*** TASK DATA Section Begins ***
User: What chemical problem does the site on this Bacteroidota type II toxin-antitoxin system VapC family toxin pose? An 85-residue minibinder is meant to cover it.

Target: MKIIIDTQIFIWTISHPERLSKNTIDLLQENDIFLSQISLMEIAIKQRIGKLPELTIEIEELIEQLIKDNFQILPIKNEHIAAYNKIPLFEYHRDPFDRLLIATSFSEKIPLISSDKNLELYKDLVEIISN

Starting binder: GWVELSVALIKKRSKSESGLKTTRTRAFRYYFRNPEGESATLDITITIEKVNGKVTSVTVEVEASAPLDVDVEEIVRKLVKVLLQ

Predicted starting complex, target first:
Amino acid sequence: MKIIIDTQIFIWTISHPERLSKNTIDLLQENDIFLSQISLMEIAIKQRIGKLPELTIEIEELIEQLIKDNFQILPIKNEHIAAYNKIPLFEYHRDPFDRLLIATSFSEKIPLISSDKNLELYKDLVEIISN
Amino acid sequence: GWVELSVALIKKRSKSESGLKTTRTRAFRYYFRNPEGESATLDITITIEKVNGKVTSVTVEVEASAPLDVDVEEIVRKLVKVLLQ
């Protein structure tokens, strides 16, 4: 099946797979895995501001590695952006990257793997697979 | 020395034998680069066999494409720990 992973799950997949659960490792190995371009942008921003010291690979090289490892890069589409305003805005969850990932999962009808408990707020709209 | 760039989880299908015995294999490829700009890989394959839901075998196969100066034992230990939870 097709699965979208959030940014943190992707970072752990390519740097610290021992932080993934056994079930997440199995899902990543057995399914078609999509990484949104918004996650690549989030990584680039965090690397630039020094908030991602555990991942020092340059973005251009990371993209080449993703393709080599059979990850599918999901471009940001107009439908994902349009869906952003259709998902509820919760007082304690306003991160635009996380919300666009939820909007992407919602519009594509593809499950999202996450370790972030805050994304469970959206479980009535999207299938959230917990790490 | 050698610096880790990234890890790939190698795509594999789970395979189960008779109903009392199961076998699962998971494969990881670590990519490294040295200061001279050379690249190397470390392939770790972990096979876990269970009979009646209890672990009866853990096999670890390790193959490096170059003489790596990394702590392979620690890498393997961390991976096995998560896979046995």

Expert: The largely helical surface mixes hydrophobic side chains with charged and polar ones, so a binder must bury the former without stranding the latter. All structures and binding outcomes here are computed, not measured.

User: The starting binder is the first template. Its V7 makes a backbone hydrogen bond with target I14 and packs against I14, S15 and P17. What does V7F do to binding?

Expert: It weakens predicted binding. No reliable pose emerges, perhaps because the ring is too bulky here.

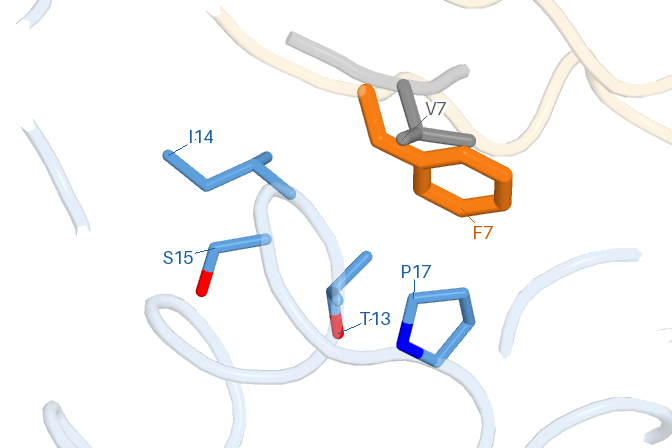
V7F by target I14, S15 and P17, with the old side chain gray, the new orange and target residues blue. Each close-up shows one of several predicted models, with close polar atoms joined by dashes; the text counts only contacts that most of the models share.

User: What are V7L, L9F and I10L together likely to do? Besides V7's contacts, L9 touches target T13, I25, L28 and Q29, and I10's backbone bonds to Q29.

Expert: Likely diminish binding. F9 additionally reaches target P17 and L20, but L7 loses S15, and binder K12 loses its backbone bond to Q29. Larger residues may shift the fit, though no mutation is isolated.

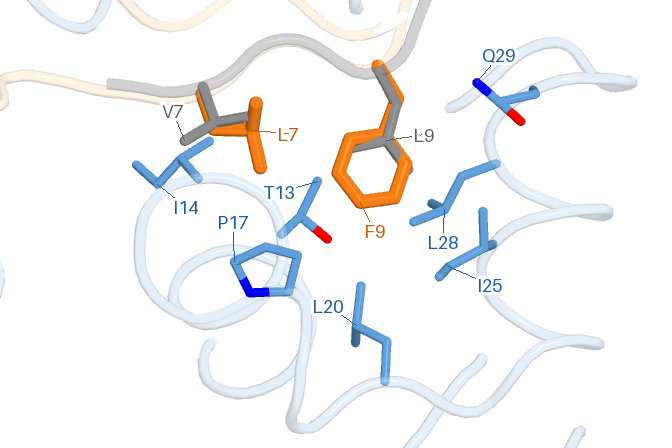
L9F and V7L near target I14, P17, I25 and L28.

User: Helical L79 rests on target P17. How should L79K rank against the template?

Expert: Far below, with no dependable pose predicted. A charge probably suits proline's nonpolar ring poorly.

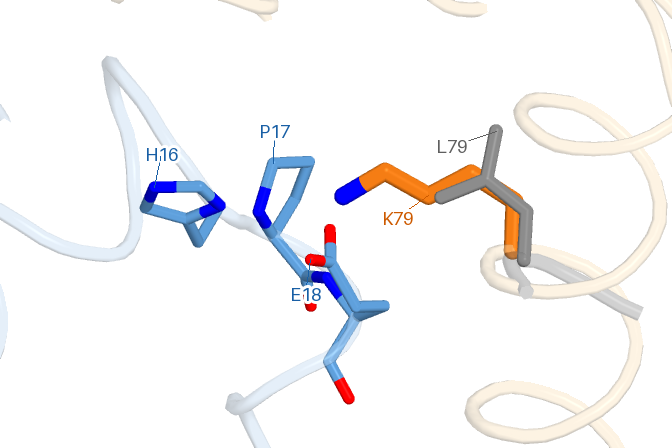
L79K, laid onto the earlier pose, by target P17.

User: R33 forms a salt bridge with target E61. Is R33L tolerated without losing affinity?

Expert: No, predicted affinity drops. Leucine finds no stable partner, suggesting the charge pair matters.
*** TASK DATA Section Ends ***
> **PROBLEM STATEMENT**
Word for word, reproduce all the data, but not the pictures.

> **RESPONSE**
User: What chemical problem does the site on this Bacteroidota type II toxin-antitoxin system VapC family toxin pose? An 85-residue minibinder is meant to cover it.

Target: MKIIIDTQIFIWTISHPERLSKNTIDLLQENDIFLSQISLMEIAIKQRIGKLPELTIEIEELIEQLIKDNFQILPIKNEHIAAYNKIPLFEYHRDPFDRLLIATSFSEKIPLISSDKNLELYKDLVEIISN

Starting binder: GWVELSVALIKKRSKSESGLKTTRTRAFRYYFRNPEGESATLDITITIEKVNGKVTSVTVEVEASAPLDVDVEEIVRKLVKVLLQ

Predicted starting complex, target first:
Amino acid sequence: MKIIIDTQIFIWTISHPERLSKNTIDLLQENDIFLSQISLMEIAIKQRIGKLPELTIEIEELIEQLIKDNFQILPIKNEHIAAYNKIPLFEYHRDPFDRLLIATSFSEKIPLISSDKNLELYKDLVEIISN
Amino acid sequence: GWVELSVALIKKRSKSESGLKTTRTRAFRYYFRNPEGESATLDITITIEKVNGKVTSVTVEVEASAPLDVDVEEIVRKLVKVLLQ
């Protein structure tokens, strides 16, 4: 099946797979895995501001590695952006990257793997697979 | 020395034998680069066999494409720990 992973799950997949659960490792190995371009942008921003010291690979090289490892890069589409305003805005969850990932999962009808408990707020709209 | 760039989880299908015995294999490829700009890989394959839901075998196969100066034992230990939870 097709699965979208959030940014943190992707970072752990390519740097610290021992932080993934056994079930997440199995899902990543057995399914078609999509990484949104918004996650690549989030990584680039965090690397630039020094908030991602555990991942020092340059973005251009990371993209080449993703393709080599059979990850599918999901471009940001107009439908994902349009869906952003259709998902509820919760007082304690306003991160635009996380919300666009939820909007992407919602519009594509593809499950999202996450370790972030805050994304469970959206479980009535999207299938959230917990790490 | 050698610096880790990234890890790939190698795509594999789970395979189960008779109903009392199961076998699962998971494969990881670590990519490294040295200061001279050379690249190397470390392939770790972990096979876990269970009979009646209890672990009866853990096999670890390790193959490096170059003489790596990394702590392979620690890498393997961390991976096995998560896979046995």

Expert: The largely helical surface mixes hydrophobic side chains with charged and polar ones, so a binder must bury the former without stranding the latter. All structures and binding outcomes here are computed, not measured.

User: The starting binder is the first template. Its V7 makes a backbone hydrogen bond with target I14 and packs against I14, S15 and P17. What does V7F do to binding?

Expert: It weakens predicted binding. No reliable pose emerges, perhaps because the ring is too bulky here.

V7F by target I14, S15 and P17, with the old side chain gray, the new orange and target residues blue. Each close-up shows one of several predicted models, with close polar atoms joined by dashes; the text counts only contacts that most of the models share.

User: What are V7L, L9F and I10L together likely to do? Besides V7's contacts, L9 touches target T13, I25, L28 and Q29, and I10's backbone bonds to Q29.

Expert: Likely diminish binding. F9 additionally reaches target P17 and L20, but L7 loses S15, and binder K12 loses its backbone bond to Q29. Larger residues may shift the fit, though no mutation is isolated.

L9F and V7L near target I14, P17, I25 and L28.

User: Helical L79 rests on target P17. How should L79K rank against the template?

Expert: Far below, with no dependable pose predicted. A charge probably suits proline's nonpolar ring poorly.

L79K, laid onto the earlier pose, by target P17.

User: R33 forms a salt bridge with target E61. Is R33L tolerated without losing affinity?

Expert: No, predicted affinity drops. Leucine finds no stable partner, suggesting the charge pair matters.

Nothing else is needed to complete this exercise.